Двигаясь от внешних рубежей «имморальной» литературы к ее противоположности, можно попутно вспомнить замечание Дженнифер Биркетт: «В „Бездне“ декадентские мотивы помещаются в подобающий им контекст и оказываются у теплого буржуазного камина». В подкрепление своей мысли она приводит пример, где «щекотливые подробности рассказа о гаданиях» вдруг прерываются «вопросом, не хочет ли кто-нибудь еще морковки». По мнению Биркетт, позднейшие стадии «гюисмансовского» увлечения декадансом все заметнее превращаются в попытки приукрасить, в сущности, мелкобуржуазные и вполне традиционные ценности[1414]. Нам представляется, что картина все же была сложнее.
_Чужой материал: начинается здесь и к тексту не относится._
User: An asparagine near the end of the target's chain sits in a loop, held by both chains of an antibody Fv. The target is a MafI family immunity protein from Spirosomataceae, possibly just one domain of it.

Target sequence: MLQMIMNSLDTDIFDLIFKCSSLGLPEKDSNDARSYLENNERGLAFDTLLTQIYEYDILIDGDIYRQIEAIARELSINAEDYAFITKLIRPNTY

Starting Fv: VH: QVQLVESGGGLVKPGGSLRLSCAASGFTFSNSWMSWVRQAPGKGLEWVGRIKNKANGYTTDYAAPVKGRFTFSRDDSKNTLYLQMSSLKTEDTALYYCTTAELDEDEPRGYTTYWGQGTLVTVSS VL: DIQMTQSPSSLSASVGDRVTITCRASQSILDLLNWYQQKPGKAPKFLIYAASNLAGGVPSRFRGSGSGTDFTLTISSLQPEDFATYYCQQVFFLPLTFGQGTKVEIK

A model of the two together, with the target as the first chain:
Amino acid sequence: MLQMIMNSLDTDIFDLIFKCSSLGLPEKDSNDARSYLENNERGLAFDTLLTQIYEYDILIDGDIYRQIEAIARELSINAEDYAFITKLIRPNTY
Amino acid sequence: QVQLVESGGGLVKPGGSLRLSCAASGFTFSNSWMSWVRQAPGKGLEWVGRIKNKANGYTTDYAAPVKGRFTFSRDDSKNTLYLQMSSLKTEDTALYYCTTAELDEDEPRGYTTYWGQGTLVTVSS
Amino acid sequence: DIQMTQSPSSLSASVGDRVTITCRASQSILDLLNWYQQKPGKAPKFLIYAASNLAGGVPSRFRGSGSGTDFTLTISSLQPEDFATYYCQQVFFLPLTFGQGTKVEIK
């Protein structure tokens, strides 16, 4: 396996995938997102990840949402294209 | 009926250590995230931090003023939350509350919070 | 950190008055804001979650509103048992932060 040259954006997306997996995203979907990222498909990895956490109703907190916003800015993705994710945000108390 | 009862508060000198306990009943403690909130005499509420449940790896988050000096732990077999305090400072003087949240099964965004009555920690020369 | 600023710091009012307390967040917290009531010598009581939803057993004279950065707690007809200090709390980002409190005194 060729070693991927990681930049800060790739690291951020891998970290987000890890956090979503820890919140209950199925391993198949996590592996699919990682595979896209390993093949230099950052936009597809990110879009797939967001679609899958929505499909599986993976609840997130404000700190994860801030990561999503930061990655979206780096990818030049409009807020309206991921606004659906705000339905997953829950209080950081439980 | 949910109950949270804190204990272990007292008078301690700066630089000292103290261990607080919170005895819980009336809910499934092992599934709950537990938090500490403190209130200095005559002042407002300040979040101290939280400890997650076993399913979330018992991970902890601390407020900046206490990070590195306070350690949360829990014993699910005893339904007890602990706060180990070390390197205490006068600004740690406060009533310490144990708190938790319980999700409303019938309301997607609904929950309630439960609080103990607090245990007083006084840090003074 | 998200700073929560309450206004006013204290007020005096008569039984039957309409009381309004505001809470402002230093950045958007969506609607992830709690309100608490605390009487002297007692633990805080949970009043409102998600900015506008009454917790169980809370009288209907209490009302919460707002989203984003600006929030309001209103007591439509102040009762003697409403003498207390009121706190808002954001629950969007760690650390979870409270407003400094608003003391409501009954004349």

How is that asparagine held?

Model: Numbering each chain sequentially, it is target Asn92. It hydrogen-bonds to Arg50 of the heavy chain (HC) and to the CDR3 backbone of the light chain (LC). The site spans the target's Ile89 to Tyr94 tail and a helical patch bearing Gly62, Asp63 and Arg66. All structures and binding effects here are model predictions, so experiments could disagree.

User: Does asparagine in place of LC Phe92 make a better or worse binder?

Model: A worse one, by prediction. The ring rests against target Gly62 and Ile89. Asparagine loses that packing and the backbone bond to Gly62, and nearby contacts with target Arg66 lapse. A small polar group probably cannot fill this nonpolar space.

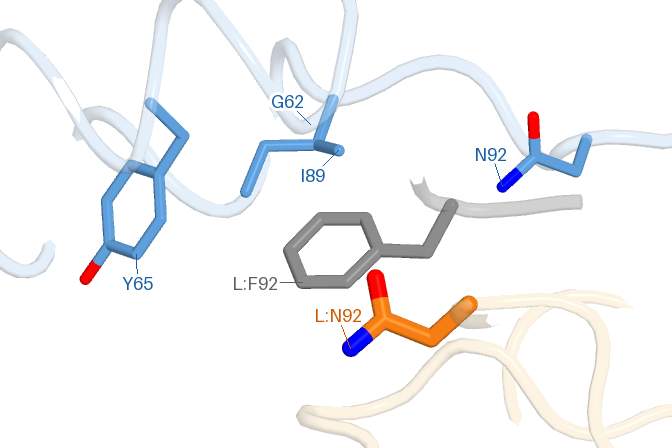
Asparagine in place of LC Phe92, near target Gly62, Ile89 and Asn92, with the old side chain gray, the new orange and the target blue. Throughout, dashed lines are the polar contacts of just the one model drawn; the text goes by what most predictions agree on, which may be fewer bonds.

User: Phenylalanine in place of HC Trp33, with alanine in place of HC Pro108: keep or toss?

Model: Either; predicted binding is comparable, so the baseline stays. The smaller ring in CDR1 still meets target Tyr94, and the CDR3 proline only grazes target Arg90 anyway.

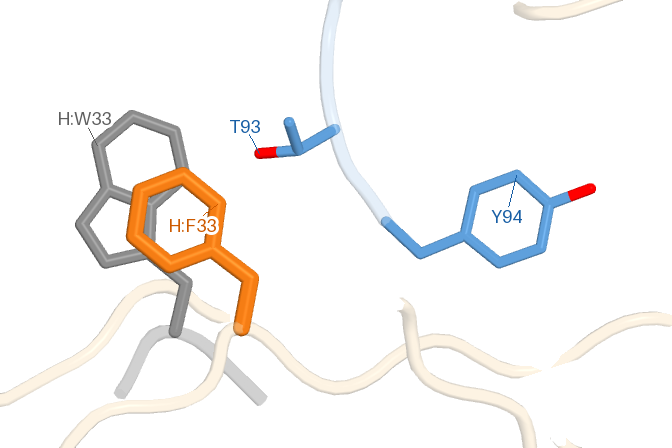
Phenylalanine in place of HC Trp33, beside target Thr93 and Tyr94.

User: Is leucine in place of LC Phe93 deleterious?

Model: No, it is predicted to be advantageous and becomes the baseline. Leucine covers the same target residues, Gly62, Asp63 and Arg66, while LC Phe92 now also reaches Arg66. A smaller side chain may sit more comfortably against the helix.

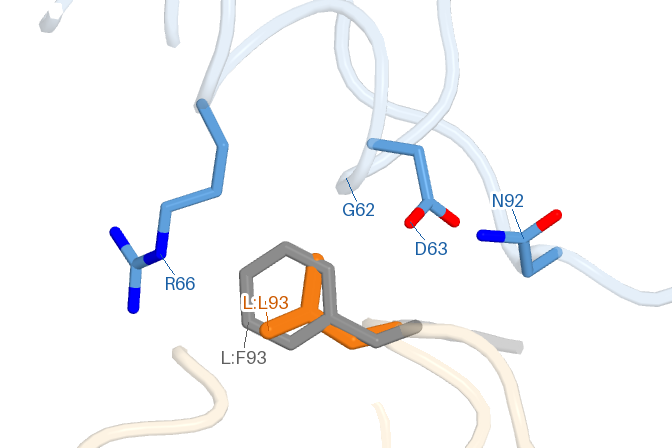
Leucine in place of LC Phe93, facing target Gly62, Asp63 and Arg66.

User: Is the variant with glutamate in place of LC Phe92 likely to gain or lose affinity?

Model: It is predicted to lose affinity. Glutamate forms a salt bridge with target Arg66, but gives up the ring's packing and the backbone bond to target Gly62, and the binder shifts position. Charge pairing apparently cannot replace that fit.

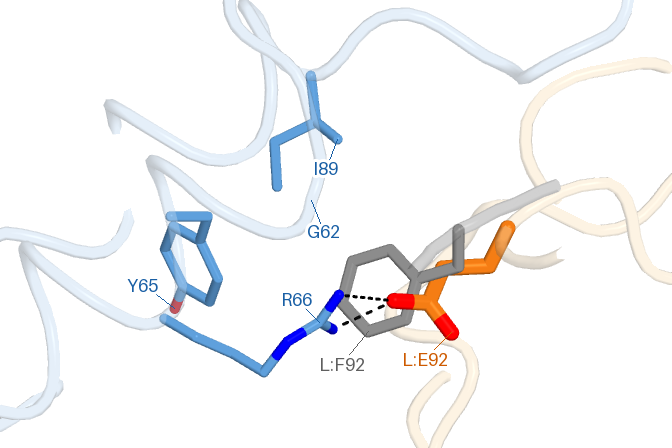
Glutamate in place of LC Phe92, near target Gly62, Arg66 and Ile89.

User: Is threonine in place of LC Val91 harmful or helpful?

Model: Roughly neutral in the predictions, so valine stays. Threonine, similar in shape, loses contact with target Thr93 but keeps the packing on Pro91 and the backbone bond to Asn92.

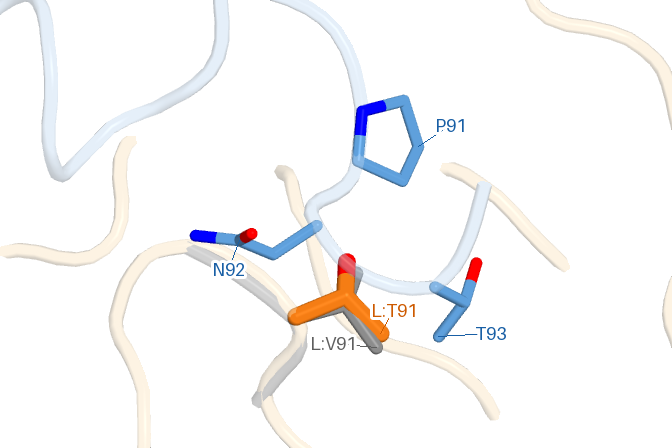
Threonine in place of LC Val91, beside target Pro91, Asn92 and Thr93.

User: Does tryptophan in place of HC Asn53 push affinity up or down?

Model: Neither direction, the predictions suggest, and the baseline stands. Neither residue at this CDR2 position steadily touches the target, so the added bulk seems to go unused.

Хотя в конце концов Дюрталь (Гюисманс) решительно отворачивается от роковой женщины и ее сатанистского сообщества, ранее он столь откровенно любовался преступлениями Жиля де Ре, что безусловно перешагнул черту, отделявшую его от порочности, а еще он хлестко критиковал современность и капитализм. В последнем с ним на удивление солидарен каноник, служивший черную мессу, хотя в целом этот персонаж изображен без симпатии. Можно с уверенностью сказать, что «Бездна» не является сатанистским произведением, нацеленным на ниспровержение официальных ценностей, но нет в нем и однозначного прославления мелкой буржуазии. Скорее, этот роман представляет собой раздраженный поиск чего-то, что находилось бы далеко от обоих полюсов — бездумного самодовольного конформизма и вычурно-омерзительной порочности.